Toquei sua coxa e cravei minhas unhas em sua carne, quente, macia e minha. Notei suas sobrancelhas arquearem de leve antes que ela enterrasse as próprias unhas em meu pescoço, forçando-me a fitar o teto ao mesmo tempo que um gemido sufocado alcançava meus ouvidos. Aqueles gemidos eram todo um capítulo à parte. Ouvi-la exprimir aquele som angustiado me inundava com um prazer tão imenso que só se equiparava ao tormento do meu coração com a ideia de machucá-la.
Maldita. Mil vezes maldita.
Eu a amava tanto. E ela me amava. Eu a amava e ela me amava. Eu a amava e ela se amava ainda mais. O quanto aquela mulher era desejada...o quanto aquela mulher era cobiçada...oh, céus. Como poderia eu convencê-la de que o desejo que eu sentia sempre sobrepujaria o de qualquer outro? Como poderia eu convencê-la de que meu sexo e meu amor bastariam? Como poderia eu em toda a minha ingenuidade acreditar que ela abriria mão do mundo por mim? Eu não poderia. Eu jamais poderia. Queria poder. Mas ela não o faria e a realidade me engoliria.
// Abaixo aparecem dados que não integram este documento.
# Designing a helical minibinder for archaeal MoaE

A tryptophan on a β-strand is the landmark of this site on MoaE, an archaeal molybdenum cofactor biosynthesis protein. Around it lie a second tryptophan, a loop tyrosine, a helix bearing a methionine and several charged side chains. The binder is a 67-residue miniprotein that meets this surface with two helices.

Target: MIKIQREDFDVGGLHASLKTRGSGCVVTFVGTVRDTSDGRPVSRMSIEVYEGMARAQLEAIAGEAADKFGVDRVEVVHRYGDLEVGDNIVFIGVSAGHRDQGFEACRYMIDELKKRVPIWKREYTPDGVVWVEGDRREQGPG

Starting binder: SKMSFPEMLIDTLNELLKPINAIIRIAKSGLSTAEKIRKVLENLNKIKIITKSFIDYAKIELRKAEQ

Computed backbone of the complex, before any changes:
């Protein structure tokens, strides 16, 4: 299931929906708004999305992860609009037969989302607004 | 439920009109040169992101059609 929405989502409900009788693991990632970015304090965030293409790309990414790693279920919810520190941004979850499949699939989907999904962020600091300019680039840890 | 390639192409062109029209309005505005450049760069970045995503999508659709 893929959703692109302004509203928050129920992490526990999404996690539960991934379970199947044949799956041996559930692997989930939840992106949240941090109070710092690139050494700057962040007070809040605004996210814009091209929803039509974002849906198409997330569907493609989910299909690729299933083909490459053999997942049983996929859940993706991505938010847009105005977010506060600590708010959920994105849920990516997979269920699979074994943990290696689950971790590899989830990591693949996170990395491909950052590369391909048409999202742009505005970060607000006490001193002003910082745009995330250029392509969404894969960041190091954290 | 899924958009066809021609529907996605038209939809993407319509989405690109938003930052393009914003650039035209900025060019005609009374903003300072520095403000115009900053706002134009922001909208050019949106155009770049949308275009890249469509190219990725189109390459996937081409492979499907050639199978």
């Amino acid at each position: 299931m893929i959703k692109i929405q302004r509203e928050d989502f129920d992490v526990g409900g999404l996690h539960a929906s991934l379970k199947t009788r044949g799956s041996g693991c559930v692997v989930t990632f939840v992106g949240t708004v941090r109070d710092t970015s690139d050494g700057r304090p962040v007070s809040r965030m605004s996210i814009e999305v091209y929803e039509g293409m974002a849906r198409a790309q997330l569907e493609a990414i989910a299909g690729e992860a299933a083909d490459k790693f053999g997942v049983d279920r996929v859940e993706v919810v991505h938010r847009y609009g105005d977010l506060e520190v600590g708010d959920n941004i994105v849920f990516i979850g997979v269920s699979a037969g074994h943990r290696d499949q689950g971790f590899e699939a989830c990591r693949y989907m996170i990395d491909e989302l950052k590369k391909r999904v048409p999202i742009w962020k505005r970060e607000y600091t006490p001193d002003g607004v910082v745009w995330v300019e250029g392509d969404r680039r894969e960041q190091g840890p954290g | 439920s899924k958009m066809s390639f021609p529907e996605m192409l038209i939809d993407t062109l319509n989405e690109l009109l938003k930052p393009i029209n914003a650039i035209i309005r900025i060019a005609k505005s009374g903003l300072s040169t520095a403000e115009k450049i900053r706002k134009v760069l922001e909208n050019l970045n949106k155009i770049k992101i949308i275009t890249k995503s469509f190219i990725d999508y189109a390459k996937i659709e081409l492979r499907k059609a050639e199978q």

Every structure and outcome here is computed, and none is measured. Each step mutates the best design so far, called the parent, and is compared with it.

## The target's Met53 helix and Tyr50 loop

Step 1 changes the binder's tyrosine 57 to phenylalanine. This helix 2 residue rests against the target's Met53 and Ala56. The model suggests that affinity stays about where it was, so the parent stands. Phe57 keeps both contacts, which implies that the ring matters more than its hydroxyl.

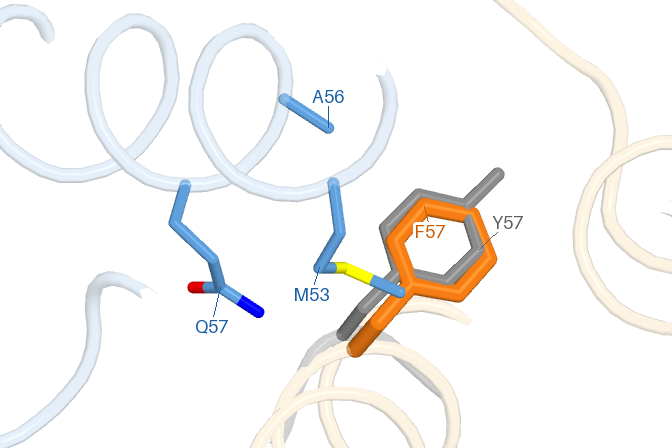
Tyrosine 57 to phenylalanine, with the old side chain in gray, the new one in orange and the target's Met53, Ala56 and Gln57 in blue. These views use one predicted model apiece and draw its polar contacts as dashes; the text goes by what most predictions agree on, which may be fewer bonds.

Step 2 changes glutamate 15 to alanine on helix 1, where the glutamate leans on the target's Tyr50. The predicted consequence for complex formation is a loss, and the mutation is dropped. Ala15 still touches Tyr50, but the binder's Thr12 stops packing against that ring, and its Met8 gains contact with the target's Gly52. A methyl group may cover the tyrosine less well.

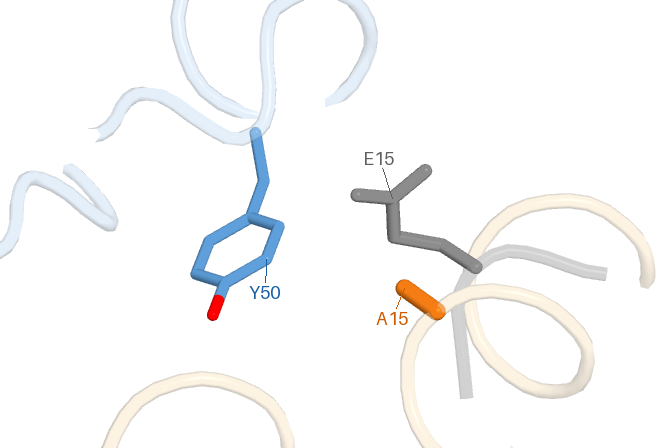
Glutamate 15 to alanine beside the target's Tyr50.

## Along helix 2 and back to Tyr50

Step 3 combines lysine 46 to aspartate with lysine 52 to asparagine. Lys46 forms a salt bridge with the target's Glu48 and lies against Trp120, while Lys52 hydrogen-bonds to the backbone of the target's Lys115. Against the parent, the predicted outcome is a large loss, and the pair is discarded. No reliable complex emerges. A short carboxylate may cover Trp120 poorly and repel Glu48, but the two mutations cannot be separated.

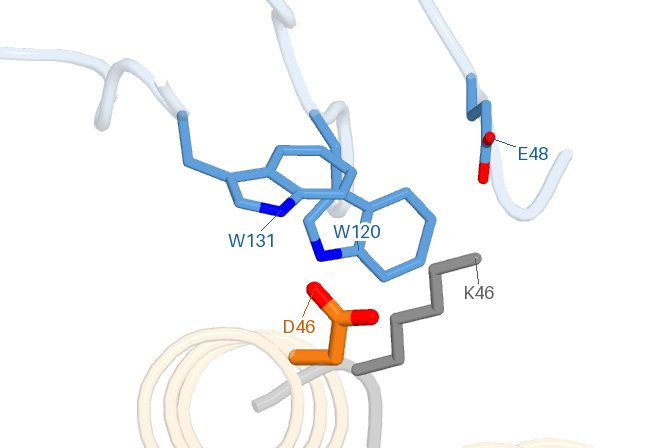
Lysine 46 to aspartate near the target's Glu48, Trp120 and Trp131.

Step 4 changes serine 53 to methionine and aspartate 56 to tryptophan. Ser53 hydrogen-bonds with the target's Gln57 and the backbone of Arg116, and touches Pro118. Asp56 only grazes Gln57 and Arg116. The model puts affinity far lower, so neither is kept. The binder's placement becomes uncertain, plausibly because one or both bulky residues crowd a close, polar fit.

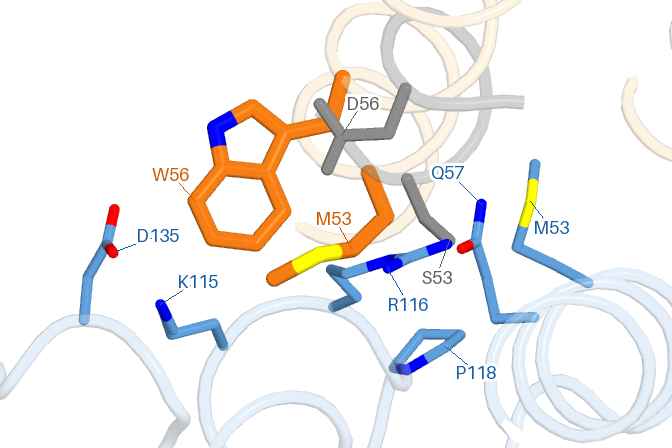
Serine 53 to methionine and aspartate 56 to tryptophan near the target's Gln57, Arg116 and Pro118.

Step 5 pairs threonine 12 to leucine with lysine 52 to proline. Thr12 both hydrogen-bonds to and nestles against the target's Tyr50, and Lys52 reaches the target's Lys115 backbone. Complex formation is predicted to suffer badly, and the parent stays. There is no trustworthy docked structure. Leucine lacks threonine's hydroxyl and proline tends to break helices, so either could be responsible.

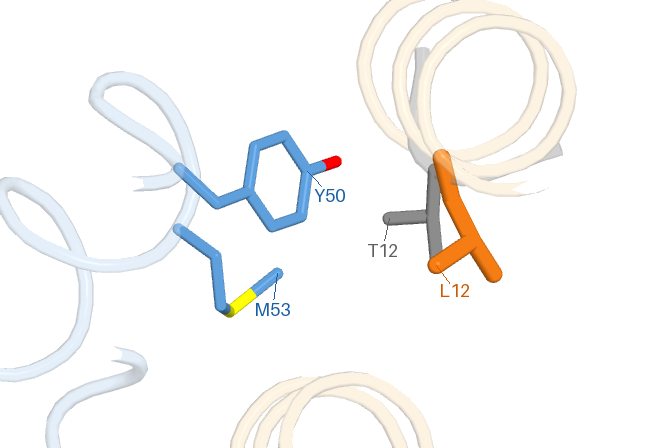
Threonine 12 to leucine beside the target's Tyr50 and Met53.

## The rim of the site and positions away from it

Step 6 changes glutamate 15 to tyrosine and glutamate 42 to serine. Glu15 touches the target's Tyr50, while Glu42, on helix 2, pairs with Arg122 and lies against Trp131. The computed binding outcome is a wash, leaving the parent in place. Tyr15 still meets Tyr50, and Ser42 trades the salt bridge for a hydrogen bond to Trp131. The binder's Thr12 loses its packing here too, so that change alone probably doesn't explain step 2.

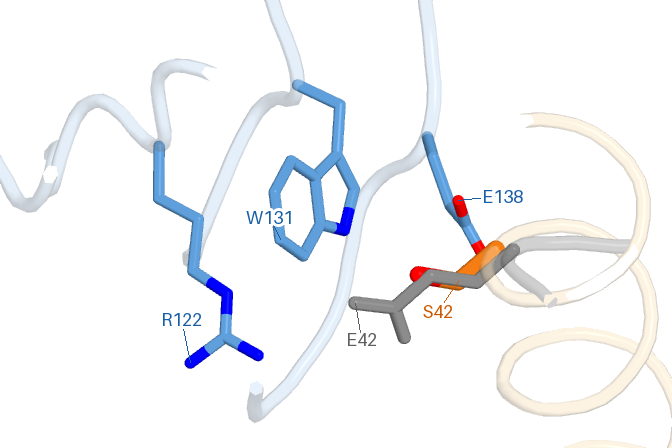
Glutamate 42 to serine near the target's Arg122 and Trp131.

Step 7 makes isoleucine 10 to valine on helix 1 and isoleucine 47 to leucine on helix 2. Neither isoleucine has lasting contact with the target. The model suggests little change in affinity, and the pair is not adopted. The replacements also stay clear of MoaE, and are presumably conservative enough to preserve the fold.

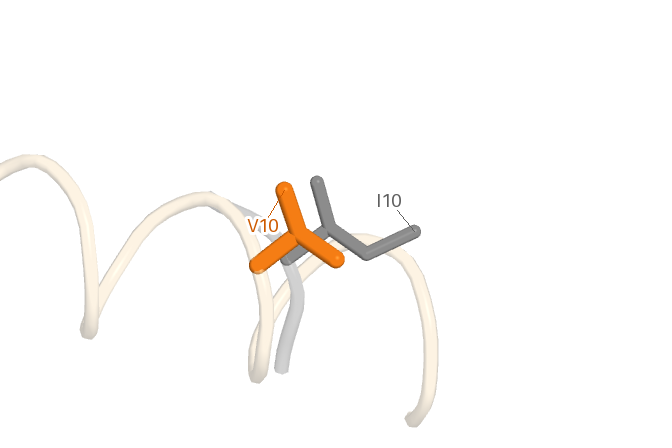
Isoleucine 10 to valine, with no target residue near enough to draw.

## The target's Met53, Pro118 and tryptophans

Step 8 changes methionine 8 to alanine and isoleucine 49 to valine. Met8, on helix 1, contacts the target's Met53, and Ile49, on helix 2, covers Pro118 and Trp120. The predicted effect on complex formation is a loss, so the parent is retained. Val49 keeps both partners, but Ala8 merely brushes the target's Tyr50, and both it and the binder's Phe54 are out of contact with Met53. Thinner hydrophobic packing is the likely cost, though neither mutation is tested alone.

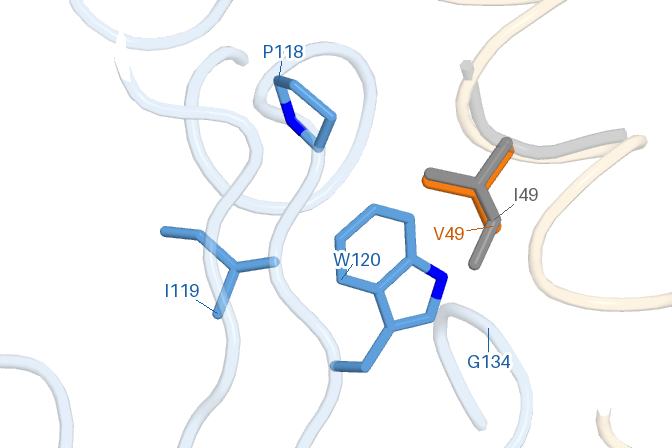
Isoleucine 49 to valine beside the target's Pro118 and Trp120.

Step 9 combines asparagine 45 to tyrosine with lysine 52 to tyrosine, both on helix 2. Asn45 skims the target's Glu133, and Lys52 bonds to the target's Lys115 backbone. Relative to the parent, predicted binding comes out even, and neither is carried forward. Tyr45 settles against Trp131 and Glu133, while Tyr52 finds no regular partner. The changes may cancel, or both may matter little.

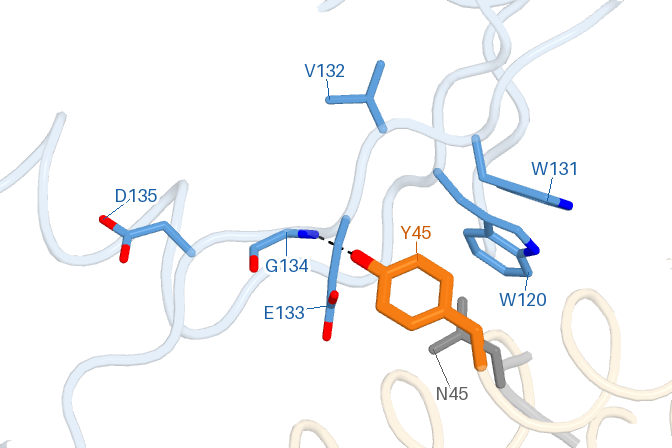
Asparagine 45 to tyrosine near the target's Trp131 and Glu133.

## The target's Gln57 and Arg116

Maldita. Mil vezes maldita.
Nossos lábios se encontraram, mais mordendo que beijando. Deixei que minha língua passeasse sobre a dela. Ela estava entregue. Dominava, mas adorava ser dominada (e que eu fingisse muito bem que não sabia, obrigada). Contornei sua boca, busquei sua língua, sorvi de leve seus lábios e, antes de deixá-los, os prendi entre meus dentes. Ela ofegou. Eu queria que ela sangrasse, queria que ela sentisse dor. Queria marcá-la, não importa de que forma. Senti um aperto no peito.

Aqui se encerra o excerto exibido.